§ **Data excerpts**
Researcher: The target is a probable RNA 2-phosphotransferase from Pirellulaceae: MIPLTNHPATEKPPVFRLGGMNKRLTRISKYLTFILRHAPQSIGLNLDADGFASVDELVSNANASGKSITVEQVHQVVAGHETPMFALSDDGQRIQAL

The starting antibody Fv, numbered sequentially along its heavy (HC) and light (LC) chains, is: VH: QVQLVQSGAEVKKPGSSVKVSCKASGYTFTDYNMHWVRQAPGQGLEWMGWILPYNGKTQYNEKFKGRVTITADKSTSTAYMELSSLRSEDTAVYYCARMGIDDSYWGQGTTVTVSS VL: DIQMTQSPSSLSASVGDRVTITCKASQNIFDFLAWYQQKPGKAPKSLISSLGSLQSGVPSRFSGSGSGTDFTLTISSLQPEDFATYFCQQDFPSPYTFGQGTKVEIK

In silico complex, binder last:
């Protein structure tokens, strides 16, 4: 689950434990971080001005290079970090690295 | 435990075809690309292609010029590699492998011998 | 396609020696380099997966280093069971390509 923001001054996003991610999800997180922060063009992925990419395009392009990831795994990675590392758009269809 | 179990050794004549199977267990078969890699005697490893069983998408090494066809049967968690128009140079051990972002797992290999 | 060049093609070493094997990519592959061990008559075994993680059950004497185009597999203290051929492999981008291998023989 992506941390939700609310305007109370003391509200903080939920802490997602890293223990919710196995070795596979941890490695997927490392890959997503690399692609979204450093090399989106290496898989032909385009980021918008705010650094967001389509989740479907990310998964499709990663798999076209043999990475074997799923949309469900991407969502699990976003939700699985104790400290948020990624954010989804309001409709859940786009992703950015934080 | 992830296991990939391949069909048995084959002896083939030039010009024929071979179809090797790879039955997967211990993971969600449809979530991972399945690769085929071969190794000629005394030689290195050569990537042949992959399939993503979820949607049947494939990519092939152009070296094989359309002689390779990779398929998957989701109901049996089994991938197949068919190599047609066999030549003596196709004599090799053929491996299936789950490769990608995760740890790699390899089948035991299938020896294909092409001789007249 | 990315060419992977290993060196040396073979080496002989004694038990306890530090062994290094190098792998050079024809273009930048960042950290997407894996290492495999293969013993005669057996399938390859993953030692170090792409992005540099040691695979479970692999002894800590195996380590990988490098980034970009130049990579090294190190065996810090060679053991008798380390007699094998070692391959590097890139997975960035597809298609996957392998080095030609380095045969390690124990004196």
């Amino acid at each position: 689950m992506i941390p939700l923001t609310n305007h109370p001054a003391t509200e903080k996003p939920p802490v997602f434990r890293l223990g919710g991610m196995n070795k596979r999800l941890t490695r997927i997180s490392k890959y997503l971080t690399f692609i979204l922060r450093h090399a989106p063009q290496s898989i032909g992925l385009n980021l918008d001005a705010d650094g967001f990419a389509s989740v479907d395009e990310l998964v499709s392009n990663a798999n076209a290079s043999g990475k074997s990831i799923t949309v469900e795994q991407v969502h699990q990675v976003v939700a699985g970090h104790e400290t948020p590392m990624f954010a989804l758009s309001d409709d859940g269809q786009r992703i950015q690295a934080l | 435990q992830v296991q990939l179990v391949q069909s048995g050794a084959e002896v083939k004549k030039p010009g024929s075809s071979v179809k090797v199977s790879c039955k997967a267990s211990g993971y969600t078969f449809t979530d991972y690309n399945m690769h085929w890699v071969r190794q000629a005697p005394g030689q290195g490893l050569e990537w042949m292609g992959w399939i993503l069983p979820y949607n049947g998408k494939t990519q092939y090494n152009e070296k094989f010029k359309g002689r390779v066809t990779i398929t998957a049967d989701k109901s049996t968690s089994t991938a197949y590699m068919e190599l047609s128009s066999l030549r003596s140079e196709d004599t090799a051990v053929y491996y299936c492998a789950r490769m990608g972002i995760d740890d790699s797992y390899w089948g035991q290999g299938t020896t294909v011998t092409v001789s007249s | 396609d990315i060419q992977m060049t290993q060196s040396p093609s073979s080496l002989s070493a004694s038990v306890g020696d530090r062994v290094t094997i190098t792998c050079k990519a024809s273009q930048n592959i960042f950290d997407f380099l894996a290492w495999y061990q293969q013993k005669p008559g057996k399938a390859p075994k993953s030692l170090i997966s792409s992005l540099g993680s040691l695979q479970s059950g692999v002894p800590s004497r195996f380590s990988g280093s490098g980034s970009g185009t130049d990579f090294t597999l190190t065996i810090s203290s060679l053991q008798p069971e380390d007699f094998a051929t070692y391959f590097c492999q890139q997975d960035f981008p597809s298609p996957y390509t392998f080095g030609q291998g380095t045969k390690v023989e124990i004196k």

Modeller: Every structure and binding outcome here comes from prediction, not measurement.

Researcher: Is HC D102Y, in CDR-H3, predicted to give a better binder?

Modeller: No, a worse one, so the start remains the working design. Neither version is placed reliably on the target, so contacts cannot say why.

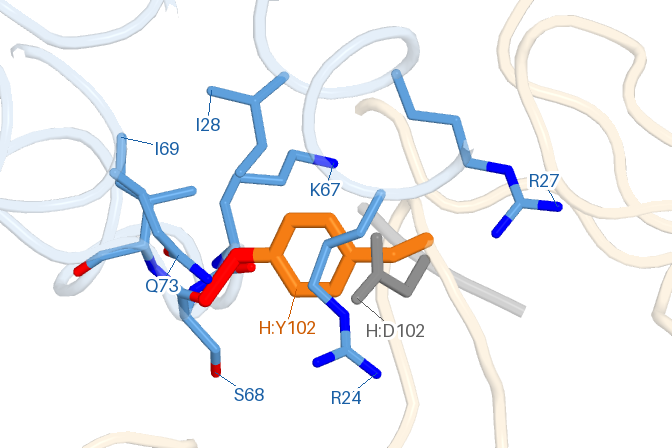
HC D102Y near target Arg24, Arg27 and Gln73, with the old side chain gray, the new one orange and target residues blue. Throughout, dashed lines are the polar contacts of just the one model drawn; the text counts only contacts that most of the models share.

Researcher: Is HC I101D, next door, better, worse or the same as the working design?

§ **Exercise**
Give the data above again, exactly, with every picture removed.

§ **Your solution**
Researcher: The target is a probable RNA 2-phosphotransferase from Pirellulaceae: MIPLTNHPATEKPPVFRLGGMNKRLTRISKYLTFILRHAPQSIGLNLDADGFASVDELVSNANASGKSITVEQVHQVVAGHETPMFALSDDGQRIQAL

The starting antibody Fv, numbered sequentially along its heavy (HC) and light (LC) chains, is: VH: QVQLVQSGAEVKKPGSSVKVSCKASGYTFTDYNMHWVRQAPGQGLEWMGWILPYNGKTQYNEKFKGRVTITADKSTSTAYMELSSLRSEDTAVYYCARMGIDDSYWGQGTTVTVSS VL: DIQMTQSPSSLSASVGDRVTITCKASQNIFDFLAWYQQKPGKAPKSLISSLGSLQSGVPSRFSGSGSGTDFTLTISSLQPEDFATYFCQQDFPSPYTFGQGTKVEIK

In silico complex, binder last:
């Protein structure tokens, strides 16, 4: 689950434990971080001005290079970090690295 | 435990075809690309292609010029590699492998011998 | 396609020696380099997966280093069971390509 923001001054996003991610999800997180922060063009992925990419395009392009990831795994990675590392758009269809 | 179990050794004549199977267990078969890699005697490893069983998408090494066809049967968690128009140079051990972002797992290999 | 060049093609070493094997990519592959061990008559075994993680059950004497185009597999203290051929492999981008291998023989 992506941390939700609310305007109370003391509200903080939920802490997602890293223990919710196995070795596979941890490695997927490392890959997503690399692609979204450093090399989106290496898989032909385009980021918008705010650094967001389509989740479907990310998964499709990663798999076209043999990475074997799923949309469900991407969502699990976003939700699985104790400290948020990624954010989804309001409709859940786009992703950015934080 | 992830296991990939391949069909048995084959002896083939030039010009024929071979179809090797790879039955997967211990993971969600449809979530991972399945690769085929071969190794000629005394030689290195050569990537042949992959399939993503979820949607049947494939990519092939152009070296094989359309002689390779990779398929998957989701109901049996089994991938197949068919190599047609066999030549003596196709004599090799053929491996299936789950490769990608995760740890790699390899089948035991299938020896294909092409001789007249 | 990315060419992977290993060196040396073979080496002989004694038990306890530090062994290094190098792998050079024809273009930048960042950290997407894996290492495999293969013993005669057996399938390859993953030692170090792409992005540099040691695979479970692999002894800590195996380590990988490098980034970009130049990579090294190190065996810090060679053991008798380390007699094998070692391959590097890139997975960035597809298609996957392998080095030609380095045969390690124990004196």
């Amino acid at each position: 689950m992506i941390p939700l923001t609310n305007h109370p001054a003391t509200e903080k996003p939920p802490v997602f434990r890293l223990g919710g991610m196995n070795k596979r999800l941890t490695r997927i997180s490392k890959y997503l971080t690399f692609i979204l922060r450093h090399a989106p063009q290496s898989i032909g992925l385009n980021l918008d001005a705010d650094g967001f990419a389509s989740v479907d395009e990310l998964v499709s392009n990663a798999n076209a290079s043999g990475k074997s990831i799923t949309v469900e795994q991407v969502h699990q990675v976003v939700a699985g970090h104790e400290t948020p590392m990624f954010a989804l758009s309001d409709d859940g269809q786009r992703i950015q690295a934080l | 435990q992830v296991q990939l179990v391949q069909s048995g050794a084959e002896v083939k004549k030039p010009g024929s075809s071979v179809k090797v199977s790879c039955k997967a267990s211990g993971y969600t078969f449809t979530d991972y690309n399945m690769h085929w890699v071969r190794q000629a005697p005394g030689q290195g490893l050569e990537w042949m292609g992959w399939i993503l069983p979820y949607n049947g998408k494939t990519q092939y090494n152009e070296k094989f010029k359309g002689r390779v066809t990779i398929t998957a049967d989701k109901s049996t968690s089994t991938a197949y590699m068919e190599l047609s128009s066999l030549r003596s140079e196709d004599t090799a051990v053929y491996y299936c492998a789950r490769m990608g972002i995760d740890d790699s797992y390899w089948g035991q290999g299938t020896t294909v011998t092409v001789s007249s | 396609d990315i060419q992977m060049t290993q060196s040396p093609s073979s080496l002989s070493a004694s038990v306890g020696d530090r062994v290094t094997i190098t792998c050079k990519a024809s273009q930048n592959i960042f950290d997407f380099l894996a290492w495999y061990q293969q013993k005669p008559g057996k399938a390859p075994k993953s030692l170090i997966s792409s992005l540099g993680s040691l695979q479970s059950g692999v002894p800590s004497r195996f380590s990988g280093s490098g980034s970009g185009t130049d990579f090294t597999l190190t065996i810090s203290s060679l053991q008798p069971e380390d007699f094998a051929t070692y391959f590097c492999q890139q997975d960035f981008p597809s298609p996957y390509t392998f080095g030609q291998g380095t045969k390690v023989e124990i004196k």

Modeller: Every structure and binding outcome here comes from prediction, not measurement.

Researcher: Is HC D102Y, in CDR-H3, predicted to give a better binder?

Modeller: No, a worse one, so the start remains the working design. Neither version is placed reliably on the target, so contacts cannot say why.

HC D102Y near target Arg24, Arg27 and Gln73, with the old side chain gray, the new one orange and target residues blue. Throughout, dashed lines are the polar contacts of just the one model drawn; the text counts only contacts that most of the models share.

Researcher: Is HC I101D, next door, better, worse or the same as the working design?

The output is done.